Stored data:
+ + + + +
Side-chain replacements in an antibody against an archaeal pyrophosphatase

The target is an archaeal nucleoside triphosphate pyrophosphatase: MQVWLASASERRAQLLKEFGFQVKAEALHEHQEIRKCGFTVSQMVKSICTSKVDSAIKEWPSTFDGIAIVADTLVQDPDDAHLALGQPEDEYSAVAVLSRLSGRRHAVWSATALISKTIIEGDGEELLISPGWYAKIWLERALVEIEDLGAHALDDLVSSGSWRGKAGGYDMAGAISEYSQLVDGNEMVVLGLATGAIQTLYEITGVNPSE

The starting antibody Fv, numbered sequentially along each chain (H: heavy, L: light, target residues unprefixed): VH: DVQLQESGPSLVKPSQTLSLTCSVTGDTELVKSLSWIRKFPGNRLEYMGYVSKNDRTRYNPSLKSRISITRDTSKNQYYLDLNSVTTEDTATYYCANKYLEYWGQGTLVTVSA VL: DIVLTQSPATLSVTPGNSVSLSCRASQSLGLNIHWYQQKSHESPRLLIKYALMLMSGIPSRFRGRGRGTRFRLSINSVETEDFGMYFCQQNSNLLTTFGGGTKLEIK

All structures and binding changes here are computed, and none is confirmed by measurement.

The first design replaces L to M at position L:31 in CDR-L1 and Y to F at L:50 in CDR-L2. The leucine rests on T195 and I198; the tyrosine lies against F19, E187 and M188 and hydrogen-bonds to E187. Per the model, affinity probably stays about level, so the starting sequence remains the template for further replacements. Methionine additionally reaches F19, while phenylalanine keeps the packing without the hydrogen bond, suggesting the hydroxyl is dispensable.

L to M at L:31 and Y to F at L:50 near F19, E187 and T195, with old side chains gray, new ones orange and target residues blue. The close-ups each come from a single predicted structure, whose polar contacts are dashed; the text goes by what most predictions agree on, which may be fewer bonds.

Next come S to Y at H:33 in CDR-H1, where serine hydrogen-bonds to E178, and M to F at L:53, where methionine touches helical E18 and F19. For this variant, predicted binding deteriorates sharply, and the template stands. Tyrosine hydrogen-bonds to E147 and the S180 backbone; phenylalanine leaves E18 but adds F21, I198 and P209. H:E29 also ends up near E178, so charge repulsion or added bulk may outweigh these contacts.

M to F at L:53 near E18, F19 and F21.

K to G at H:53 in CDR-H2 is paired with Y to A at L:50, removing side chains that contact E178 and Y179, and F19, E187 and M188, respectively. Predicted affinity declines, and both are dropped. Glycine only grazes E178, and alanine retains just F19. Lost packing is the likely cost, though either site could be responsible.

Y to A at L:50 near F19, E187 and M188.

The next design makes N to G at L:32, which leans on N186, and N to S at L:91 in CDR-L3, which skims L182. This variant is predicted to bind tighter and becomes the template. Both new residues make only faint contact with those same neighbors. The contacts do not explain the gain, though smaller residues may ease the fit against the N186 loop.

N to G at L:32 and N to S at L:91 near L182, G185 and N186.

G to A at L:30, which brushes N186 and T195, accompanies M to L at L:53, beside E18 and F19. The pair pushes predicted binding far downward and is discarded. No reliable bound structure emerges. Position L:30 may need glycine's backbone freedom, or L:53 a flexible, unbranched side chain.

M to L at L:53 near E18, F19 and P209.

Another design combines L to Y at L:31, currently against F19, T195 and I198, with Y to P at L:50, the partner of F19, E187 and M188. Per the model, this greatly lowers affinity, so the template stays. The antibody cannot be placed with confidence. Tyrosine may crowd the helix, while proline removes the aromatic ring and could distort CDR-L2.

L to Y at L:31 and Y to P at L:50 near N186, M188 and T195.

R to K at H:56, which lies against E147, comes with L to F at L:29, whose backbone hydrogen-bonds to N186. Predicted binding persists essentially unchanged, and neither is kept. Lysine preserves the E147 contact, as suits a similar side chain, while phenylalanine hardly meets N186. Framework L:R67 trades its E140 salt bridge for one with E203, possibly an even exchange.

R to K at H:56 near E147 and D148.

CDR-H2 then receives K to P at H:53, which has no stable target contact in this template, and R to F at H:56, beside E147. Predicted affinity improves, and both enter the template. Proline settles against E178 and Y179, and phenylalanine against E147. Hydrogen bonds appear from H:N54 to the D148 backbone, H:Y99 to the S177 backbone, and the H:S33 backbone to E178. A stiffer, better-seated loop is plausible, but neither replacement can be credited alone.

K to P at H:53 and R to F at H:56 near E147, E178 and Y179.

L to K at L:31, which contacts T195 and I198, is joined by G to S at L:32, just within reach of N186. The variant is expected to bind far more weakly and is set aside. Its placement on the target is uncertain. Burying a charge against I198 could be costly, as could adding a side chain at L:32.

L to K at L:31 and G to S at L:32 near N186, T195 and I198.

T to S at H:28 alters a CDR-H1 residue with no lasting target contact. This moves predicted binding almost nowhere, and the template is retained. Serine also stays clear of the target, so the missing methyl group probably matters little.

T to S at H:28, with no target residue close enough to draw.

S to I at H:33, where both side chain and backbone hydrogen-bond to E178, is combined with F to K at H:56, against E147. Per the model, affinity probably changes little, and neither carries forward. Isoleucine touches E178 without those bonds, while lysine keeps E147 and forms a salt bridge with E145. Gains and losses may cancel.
+ + + + +
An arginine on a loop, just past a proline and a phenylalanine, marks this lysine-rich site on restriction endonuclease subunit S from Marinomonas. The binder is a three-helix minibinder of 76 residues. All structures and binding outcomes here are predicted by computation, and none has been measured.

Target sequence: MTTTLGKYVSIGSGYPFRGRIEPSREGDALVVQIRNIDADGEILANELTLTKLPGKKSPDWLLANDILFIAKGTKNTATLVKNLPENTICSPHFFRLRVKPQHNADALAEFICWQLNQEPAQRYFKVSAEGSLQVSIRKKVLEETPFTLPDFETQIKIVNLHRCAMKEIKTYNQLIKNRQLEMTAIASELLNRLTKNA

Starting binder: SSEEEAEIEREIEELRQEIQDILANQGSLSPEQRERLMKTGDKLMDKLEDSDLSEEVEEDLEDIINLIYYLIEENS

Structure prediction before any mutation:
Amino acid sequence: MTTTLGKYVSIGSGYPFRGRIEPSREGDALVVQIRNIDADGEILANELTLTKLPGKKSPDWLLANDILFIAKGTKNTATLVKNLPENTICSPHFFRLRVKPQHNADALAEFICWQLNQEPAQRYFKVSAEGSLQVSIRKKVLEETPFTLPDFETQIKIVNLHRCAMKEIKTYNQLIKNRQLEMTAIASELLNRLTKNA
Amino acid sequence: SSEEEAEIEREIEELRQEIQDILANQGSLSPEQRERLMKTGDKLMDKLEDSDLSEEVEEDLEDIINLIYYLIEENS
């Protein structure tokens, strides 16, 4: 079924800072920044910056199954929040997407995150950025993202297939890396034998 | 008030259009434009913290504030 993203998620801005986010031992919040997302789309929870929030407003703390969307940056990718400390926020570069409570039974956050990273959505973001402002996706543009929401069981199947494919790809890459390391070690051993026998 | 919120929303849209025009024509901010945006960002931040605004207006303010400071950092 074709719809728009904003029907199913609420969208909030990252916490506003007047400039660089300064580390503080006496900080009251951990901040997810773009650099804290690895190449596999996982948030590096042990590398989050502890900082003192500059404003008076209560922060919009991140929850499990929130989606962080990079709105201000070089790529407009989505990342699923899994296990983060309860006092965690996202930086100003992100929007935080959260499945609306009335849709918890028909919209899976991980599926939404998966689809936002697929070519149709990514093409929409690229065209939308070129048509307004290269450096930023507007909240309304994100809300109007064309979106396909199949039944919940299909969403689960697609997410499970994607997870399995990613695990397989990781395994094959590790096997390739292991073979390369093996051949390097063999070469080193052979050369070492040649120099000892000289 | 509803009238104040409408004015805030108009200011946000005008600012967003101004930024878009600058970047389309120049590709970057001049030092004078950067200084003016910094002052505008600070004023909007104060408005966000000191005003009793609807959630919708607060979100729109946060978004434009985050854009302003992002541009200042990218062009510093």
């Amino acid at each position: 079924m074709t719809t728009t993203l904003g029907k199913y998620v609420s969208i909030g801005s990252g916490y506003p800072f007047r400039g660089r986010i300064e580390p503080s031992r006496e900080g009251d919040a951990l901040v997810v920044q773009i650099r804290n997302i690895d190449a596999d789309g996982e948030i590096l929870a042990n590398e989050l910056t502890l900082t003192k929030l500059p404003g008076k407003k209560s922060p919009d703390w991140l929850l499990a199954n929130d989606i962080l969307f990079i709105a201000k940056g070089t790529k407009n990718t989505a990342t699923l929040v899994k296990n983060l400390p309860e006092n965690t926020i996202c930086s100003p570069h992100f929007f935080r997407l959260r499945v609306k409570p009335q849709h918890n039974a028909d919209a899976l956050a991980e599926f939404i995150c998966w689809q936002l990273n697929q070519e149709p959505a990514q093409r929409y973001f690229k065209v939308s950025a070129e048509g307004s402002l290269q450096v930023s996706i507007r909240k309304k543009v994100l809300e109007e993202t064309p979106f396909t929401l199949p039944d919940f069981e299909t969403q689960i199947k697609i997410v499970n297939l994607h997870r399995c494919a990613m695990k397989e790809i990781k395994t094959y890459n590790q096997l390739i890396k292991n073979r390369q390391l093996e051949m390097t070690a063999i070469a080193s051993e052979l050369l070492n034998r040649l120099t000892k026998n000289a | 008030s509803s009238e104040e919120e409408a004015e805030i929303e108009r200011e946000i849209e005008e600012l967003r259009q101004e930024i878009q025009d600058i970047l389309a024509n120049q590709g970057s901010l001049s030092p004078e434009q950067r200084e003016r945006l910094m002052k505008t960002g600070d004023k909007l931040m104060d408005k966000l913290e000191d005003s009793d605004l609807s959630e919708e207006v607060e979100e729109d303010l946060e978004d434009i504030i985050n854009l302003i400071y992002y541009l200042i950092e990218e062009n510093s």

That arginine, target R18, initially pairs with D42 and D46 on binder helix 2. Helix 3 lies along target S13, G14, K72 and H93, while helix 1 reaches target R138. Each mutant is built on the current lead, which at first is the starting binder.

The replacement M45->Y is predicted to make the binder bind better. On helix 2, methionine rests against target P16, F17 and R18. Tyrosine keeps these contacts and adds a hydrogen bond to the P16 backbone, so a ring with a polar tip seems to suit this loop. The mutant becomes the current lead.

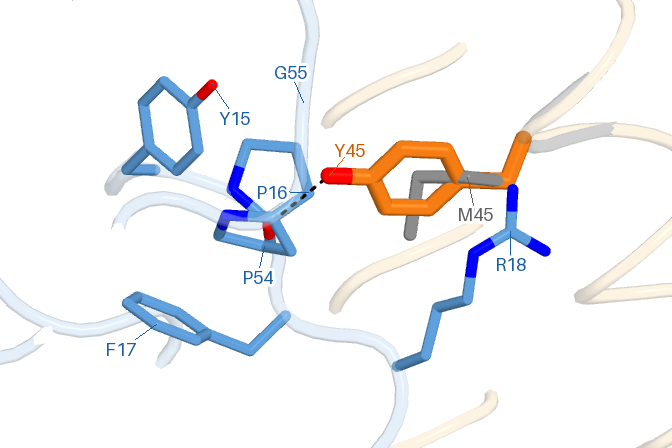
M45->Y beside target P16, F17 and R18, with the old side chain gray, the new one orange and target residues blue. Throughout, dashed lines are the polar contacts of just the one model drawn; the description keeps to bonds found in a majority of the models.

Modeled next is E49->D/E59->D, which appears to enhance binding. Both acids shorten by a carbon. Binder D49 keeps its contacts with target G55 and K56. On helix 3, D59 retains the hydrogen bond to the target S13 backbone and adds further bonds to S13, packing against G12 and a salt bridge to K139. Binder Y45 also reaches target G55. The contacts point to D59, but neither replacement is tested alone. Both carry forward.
+ + + + +
Take the lines above from the one containing "Side-chain replacements in" to the one containing "The target is an" and retype them exactly, both ends included, with nothing added.

Side-chain replacements in an antibody against an archaeal pyrophosphatase

The target is an archaeal nucleoside triphosphate pyrophosphatase: MQVWLASASERRAQLLKEFGFQVKAEALHEHQEIRKCGFTVSQMVKSICTSKVDSAIKEWPSTFDGIAIVADTLVQDPDDAHLALGQPEDEYSAVAVLSRLSGRRHAVWSATALISKTIIEGDGEELLISPGWYAKIWLERALVEIEDLGAHALDDLVSSGSWRGKAGGYDMAGAISEYSQLVDGNEMVVLGLATGAIQTLYEITGVNPSE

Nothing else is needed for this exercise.